Observation data Epoch J2000.0 Equinox J2000.0 (ICRS)
- Constellation: Hercules
- Right ascension: 15^{h} 52^{m} 40.54105^{s}
- Declination: +42° 27′ 05.4629″
- Apparent magnitude (V): 4.59

Characteristics
- Spectral type: G0V Fe-0.8 CH-0.5
- U−B color index: +0.01
- B−V color index: +0.57

Astrometry
- Radial velocity (R_{v}): −55.99±0.12 km/s
- Proper motion (μ): RA: +448.839 mas/yr Dec.: +629.541 mas/yr
- Parallax (π): 62.0928±0.0807 mas
- Distance: 52.53 ± 0.07 ly (16.10 ± 0.02 pc)
- Absolute magnitude (M_{V}): +3.59

Orbit
- Period (P): 51.2865±0.4082 d
- Semi-major axis (a): 0.96±0.58″
- Eccentricity (e): 0.0000
- Inclination (i): 131.68±27.61°
- Longitude of the node (Ω): 51.69±37.96°
- Periastron epoch (T): 48349.0039±4.4425
- Argument of periastron (ω) (secondary): 0.00°

Details
- Mass: 0.94±0.03 M_{☉}
- Radius: 1.79+0.04 −0.03 R_{☉}
- Luminosity: 3.30±0.18 L_{☉}
- Surface gravity (log g): 4.060±0.040 cgs
- Temperature: 5,813+49 −56 K
- Metallicity [Fe/H]: −0.45 dex
- Rotational velocity (v sin i): 2.4 km/s
- Age: 9.18+0.65 −0.55 Gyr
- Other designations: χ Her, 1 Her, BD+42°2648, FK5 1166, GJ 602, HD 142373, HIP 77760, HR 5914, SAO 45772, WDS J16254+1402AB

Database references
- SIMBAD: data

= Chi Herculis =

Sun-like star in the constellation Hercules

Chi Herculis, Latinized from χ Herculis, is a Sun-like star in the northern constellation of Hercules.

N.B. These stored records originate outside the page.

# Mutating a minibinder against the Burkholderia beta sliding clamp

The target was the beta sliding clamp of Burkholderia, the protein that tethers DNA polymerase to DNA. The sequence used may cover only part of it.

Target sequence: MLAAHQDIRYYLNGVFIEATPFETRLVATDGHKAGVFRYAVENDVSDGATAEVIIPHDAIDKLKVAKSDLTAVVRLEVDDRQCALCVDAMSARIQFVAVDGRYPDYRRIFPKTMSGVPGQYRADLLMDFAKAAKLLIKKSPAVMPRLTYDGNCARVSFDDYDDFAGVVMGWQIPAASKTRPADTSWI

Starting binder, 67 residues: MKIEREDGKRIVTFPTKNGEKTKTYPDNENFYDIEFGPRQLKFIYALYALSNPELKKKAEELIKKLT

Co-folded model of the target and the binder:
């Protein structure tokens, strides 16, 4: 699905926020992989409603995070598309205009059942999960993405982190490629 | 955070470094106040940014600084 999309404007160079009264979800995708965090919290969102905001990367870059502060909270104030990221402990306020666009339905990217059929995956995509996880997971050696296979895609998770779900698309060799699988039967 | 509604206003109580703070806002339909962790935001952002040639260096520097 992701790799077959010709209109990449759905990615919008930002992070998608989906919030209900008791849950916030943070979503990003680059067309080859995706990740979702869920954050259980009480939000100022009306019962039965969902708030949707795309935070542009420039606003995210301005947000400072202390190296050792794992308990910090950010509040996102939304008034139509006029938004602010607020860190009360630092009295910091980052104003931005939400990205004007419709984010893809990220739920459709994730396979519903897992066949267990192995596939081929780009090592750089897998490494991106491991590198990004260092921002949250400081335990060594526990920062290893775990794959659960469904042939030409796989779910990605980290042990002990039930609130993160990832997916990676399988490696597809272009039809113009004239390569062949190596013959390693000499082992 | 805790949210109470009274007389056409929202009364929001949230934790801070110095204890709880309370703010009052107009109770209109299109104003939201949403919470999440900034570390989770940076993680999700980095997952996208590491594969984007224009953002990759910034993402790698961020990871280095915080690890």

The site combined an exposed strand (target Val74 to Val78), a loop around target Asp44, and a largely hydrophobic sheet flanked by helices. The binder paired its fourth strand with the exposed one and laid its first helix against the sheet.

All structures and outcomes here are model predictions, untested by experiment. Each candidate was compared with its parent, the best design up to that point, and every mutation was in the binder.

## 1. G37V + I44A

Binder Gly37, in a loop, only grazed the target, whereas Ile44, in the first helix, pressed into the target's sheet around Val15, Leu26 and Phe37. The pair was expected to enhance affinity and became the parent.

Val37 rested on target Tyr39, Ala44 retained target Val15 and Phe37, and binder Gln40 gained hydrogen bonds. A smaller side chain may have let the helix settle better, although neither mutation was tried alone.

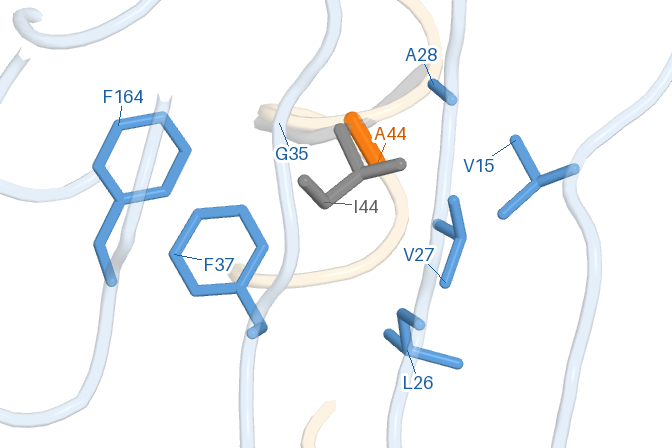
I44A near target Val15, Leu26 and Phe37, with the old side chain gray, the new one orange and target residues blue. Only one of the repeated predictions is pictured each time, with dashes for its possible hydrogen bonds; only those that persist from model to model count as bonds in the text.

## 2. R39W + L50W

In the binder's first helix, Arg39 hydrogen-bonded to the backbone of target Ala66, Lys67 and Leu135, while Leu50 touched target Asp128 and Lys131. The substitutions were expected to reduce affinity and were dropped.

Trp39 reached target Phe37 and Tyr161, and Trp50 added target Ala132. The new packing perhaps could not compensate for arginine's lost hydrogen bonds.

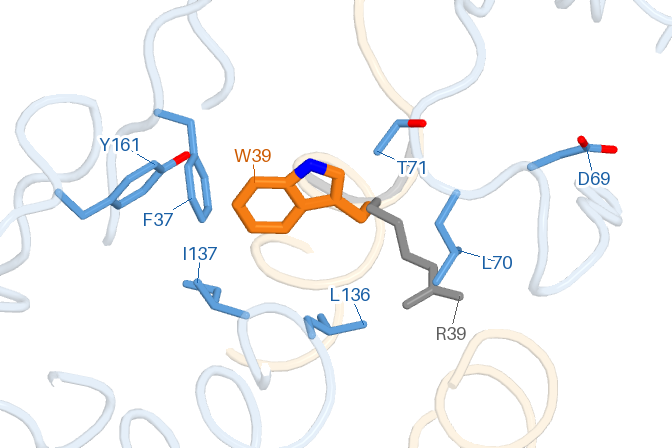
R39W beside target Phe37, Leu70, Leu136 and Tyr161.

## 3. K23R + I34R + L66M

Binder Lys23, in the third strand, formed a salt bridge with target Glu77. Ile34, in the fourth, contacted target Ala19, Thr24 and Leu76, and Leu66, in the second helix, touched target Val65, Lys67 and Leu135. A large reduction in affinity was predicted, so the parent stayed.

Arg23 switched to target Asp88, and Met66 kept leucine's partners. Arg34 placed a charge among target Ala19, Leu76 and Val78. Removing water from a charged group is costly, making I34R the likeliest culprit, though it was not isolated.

Based upon an annual parallax shift of 62.1 mas as seen from Earth, it is located 52.5 light years from the Sun. The star is faintly visible to the naked eye with an apparent visual magnitude of 4.59. It has a relatively high proper motion, showing a transverse movement of 0.769 arc seconds per year and is drifting closer to the Sun with a radial velocity of −56 km/s.

This is a suspected binary star system for which orbital elements have been published, listing a circular orbit with period of 51.3 days. However, sources do not confirm this and so the binarity remains in doubt. The observable component is a G-type main sequence star with a stellar classification of G0V Fe-0.8 CH-0.5, indicating abnormal deficiencies in iron and the CH molecule. The surface magnetic activity for this star is distinctly lower than the typical level for regular stars, and hence it is considered a good candidate for being in a Maunder minimum phase.

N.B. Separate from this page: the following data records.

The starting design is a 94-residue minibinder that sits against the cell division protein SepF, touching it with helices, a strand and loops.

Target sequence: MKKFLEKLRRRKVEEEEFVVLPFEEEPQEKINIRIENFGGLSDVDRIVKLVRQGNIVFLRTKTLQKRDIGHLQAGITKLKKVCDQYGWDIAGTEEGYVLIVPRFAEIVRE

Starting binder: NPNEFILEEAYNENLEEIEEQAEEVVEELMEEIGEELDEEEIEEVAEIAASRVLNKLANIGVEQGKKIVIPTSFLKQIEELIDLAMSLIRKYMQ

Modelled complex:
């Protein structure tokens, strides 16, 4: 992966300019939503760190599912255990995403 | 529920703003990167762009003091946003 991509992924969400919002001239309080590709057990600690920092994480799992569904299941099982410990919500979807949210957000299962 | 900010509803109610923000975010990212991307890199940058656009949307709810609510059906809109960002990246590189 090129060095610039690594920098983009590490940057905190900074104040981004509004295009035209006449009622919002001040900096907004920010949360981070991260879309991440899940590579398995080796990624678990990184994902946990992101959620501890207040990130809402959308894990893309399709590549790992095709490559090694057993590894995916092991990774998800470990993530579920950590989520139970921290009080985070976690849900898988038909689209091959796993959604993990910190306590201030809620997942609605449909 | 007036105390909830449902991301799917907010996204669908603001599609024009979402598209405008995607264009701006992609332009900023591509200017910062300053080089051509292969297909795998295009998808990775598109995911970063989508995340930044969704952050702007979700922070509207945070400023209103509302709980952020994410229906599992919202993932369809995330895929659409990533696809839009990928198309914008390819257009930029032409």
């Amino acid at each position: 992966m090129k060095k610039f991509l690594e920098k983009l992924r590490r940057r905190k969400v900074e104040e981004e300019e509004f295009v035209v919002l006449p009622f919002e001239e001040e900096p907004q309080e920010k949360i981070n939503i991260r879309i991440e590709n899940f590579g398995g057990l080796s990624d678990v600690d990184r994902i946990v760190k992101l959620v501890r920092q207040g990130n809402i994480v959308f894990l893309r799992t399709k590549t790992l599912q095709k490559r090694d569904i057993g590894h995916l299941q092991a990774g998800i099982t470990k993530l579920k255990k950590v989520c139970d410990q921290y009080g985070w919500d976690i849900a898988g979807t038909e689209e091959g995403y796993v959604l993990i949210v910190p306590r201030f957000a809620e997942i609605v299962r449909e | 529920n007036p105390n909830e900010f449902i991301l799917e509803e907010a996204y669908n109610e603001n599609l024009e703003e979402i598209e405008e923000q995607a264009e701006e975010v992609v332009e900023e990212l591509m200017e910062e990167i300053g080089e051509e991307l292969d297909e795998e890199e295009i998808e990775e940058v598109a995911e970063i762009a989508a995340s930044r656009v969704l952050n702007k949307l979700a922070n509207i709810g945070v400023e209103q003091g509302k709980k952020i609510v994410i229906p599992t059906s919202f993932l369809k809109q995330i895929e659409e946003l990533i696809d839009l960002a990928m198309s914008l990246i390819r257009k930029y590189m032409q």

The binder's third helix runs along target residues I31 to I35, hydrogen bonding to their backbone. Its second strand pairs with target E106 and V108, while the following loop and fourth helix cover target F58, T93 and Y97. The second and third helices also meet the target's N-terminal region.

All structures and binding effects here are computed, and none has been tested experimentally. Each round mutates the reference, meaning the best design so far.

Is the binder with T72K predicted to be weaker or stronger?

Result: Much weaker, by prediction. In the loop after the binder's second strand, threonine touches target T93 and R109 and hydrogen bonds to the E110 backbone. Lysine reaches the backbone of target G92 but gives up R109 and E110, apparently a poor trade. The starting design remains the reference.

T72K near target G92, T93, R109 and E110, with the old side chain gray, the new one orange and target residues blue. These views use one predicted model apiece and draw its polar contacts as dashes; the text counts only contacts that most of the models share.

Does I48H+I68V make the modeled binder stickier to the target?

Chi Herculis is an older star with an estimated age of 7.4 billion years and is spinning with a projected rotational velocity of 2.4. It has 0.94 times the mass of the Sun and 1.79 times the Sun's radius. The star's photosphere is radiating 3.3 times the Sun's luminosity at an effective temperature of 5,813 K. Chi Herculis has been examined for the presence of an infrared excess that could indicate an orbiting debris disk, but none was found. The low metal content and a relatively high velocity of 80 kilometers per second suggest that the star is a visitor from another part of the Galaxy, and is just moving through the local neighborhood.